* _Work instruction_: Using the data below, work out how many lines contain the word "against", then state that number without comment.

* _Provided information_:
Content starts

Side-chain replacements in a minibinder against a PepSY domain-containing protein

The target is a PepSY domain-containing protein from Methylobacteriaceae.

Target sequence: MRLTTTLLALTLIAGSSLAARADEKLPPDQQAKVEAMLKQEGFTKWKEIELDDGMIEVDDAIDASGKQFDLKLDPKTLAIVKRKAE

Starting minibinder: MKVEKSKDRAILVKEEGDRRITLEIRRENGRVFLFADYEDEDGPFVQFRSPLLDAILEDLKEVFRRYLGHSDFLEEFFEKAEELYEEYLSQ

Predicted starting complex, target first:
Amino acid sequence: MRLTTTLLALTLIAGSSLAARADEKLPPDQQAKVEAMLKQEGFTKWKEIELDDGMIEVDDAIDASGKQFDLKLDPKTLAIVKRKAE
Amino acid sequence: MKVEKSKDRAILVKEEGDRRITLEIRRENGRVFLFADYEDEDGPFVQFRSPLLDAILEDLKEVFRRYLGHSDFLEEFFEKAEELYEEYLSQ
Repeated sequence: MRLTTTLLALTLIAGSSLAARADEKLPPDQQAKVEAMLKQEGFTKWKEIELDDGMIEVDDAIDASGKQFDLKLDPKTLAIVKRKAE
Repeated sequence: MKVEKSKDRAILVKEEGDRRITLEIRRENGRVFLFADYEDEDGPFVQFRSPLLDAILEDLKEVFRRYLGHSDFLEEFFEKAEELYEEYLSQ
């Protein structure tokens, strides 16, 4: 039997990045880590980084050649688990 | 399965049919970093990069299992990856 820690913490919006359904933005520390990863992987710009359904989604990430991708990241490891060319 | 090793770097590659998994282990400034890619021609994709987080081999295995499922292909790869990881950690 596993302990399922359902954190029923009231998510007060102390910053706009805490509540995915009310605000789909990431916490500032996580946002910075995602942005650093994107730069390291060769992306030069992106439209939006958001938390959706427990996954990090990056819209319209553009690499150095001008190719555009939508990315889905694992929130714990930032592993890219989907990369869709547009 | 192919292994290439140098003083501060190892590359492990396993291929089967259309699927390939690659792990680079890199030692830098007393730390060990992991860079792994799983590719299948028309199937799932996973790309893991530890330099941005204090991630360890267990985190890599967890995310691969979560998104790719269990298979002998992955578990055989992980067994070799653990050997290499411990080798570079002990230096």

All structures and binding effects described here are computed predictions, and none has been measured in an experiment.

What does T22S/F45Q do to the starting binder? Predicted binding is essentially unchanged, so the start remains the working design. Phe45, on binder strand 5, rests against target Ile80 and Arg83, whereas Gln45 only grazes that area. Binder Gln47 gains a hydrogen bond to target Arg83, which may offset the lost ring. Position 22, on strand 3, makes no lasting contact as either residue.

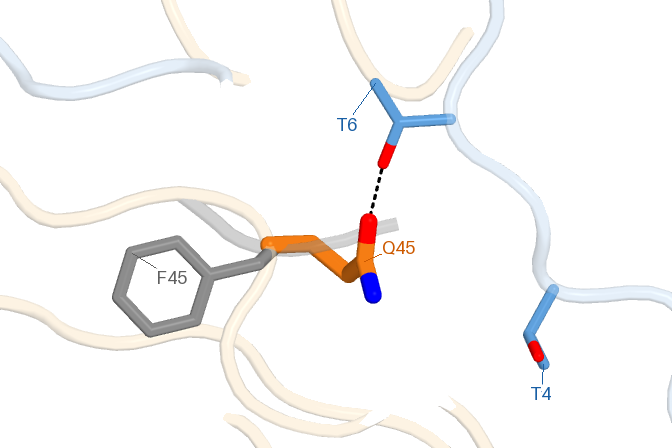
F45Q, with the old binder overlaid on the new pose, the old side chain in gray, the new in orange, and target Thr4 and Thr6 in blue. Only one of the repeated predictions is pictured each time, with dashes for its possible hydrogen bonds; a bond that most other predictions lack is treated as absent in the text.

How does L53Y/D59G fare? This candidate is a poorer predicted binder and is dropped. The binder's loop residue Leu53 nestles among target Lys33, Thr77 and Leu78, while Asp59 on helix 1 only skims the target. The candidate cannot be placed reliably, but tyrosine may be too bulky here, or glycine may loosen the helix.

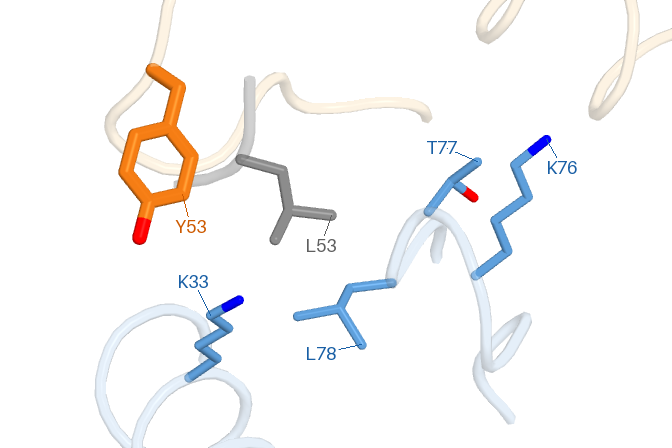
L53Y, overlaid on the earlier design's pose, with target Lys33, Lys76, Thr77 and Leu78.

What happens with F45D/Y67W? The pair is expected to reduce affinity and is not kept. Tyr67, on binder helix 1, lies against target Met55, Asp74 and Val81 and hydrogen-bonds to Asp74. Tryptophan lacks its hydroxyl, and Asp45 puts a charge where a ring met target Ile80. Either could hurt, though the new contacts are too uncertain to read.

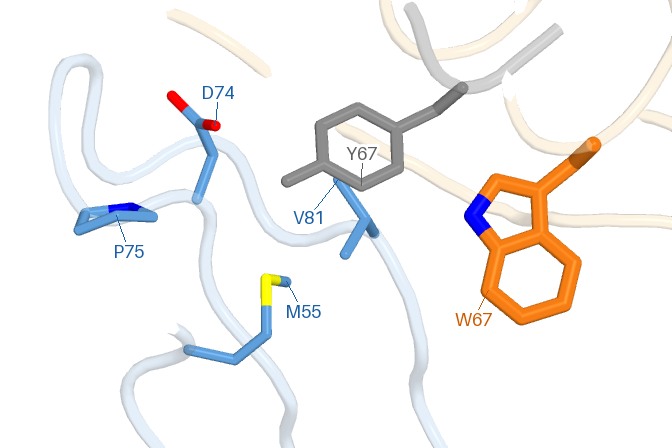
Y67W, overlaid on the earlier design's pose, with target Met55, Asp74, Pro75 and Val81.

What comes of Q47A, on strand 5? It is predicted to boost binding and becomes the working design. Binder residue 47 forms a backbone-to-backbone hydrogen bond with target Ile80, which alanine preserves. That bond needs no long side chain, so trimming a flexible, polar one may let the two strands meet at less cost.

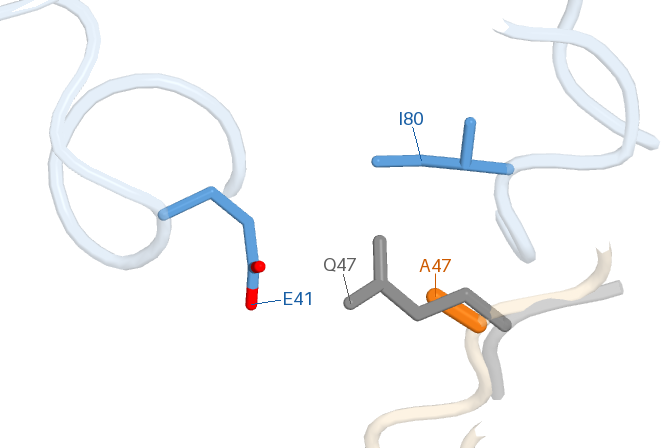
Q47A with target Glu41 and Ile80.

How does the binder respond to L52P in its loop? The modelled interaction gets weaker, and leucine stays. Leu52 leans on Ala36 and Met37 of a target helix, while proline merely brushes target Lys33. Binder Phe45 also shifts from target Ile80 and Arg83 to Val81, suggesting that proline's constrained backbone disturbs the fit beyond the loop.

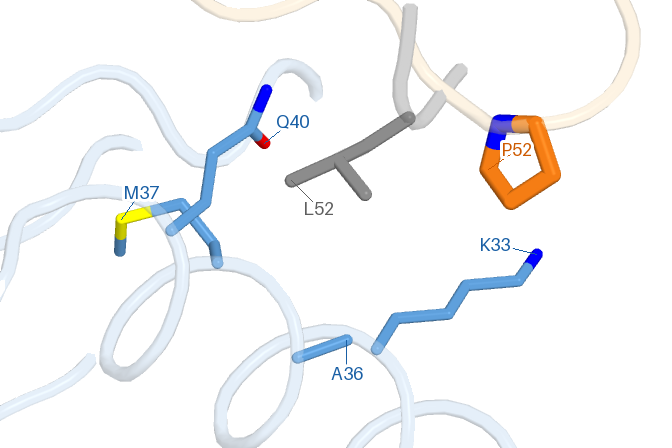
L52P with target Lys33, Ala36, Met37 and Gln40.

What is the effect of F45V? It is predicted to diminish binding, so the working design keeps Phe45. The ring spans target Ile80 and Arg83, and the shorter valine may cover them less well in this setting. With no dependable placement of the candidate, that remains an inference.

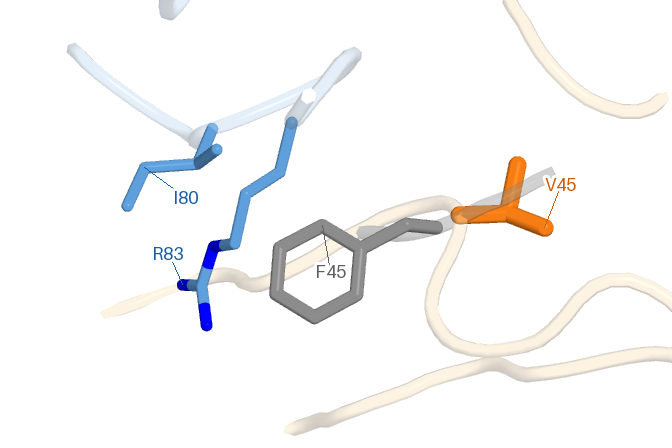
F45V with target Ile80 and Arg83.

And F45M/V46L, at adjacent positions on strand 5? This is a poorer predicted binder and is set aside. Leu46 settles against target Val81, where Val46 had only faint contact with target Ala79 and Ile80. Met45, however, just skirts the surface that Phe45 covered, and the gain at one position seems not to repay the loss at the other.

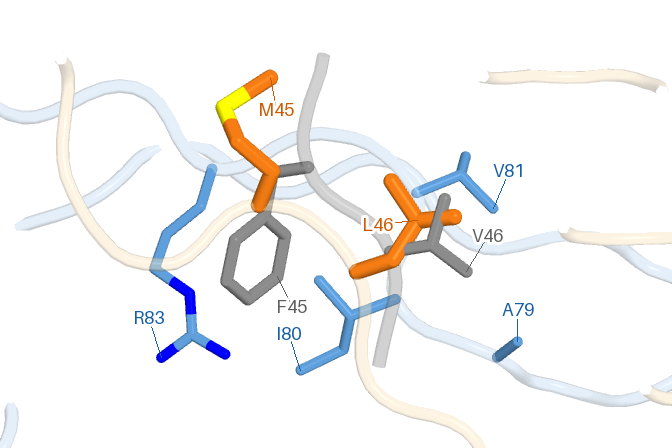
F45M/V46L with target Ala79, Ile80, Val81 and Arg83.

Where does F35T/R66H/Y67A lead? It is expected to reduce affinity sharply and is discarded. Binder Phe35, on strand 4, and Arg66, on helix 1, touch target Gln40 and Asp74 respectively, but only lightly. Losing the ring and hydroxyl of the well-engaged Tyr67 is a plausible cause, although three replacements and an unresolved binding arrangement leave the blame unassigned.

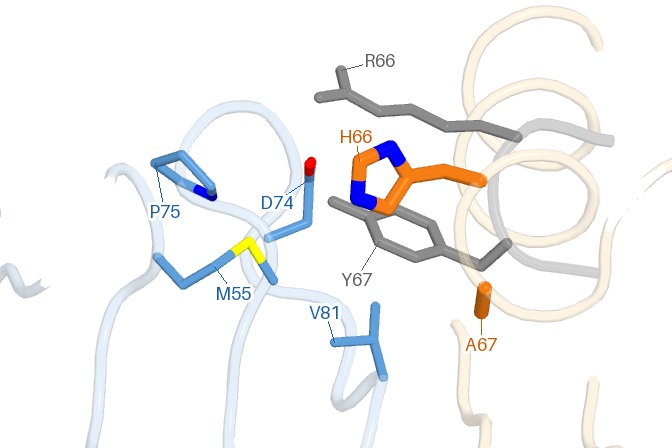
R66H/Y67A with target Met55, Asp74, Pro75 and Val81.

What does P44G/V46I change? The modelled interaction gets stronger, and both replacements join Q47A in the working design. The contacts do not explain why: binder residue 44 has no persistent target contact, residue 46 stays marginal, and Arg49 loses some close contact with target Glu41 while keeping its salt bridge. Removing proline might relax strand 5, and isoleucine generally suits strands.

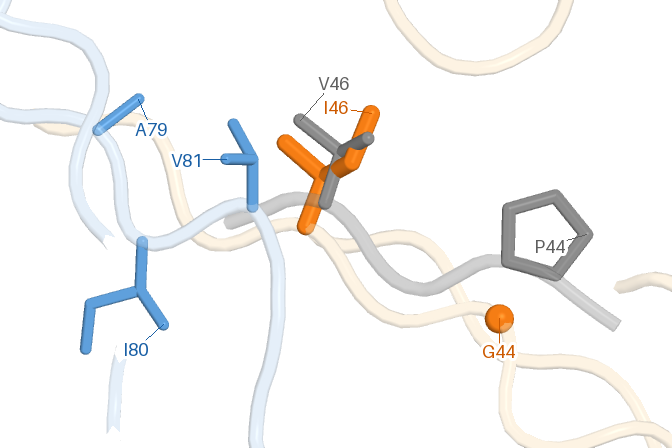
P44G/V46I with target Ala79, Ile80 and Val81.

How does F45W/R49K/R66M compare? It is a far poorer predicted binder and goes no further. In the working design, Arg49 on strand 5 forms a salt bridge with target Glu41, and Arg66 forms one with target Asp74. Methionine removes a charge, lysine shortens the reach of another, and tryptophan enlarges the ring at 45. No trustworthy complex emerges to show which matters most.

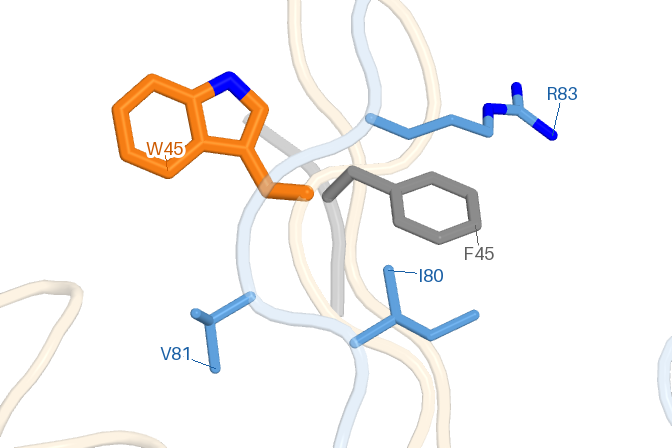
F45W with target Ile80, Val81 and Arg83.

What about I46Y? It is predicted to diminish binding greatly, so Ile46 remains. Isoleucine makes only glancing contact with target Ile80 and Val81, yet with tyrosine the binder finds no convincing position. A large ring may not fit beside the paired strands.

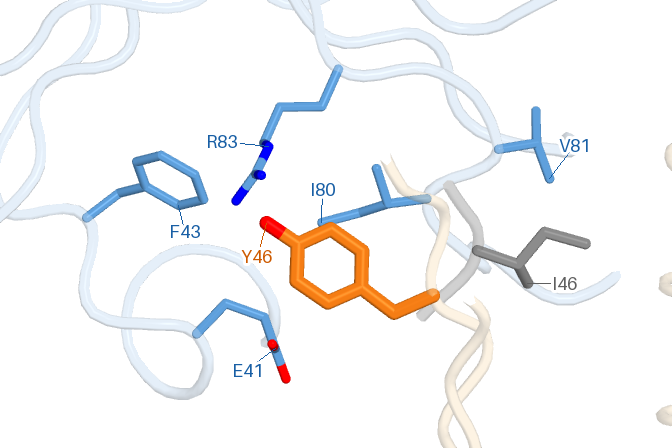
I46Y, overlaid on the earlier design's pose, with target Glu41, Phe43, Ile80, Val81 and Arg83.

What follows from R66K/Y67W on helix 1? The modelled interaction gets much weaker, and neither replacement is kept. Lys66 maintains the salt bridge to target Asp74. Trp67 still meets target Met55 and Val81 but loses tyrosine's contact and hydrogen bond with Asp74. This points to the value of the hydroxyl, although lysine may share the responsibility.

Content ends

* _Reply to the task_: 4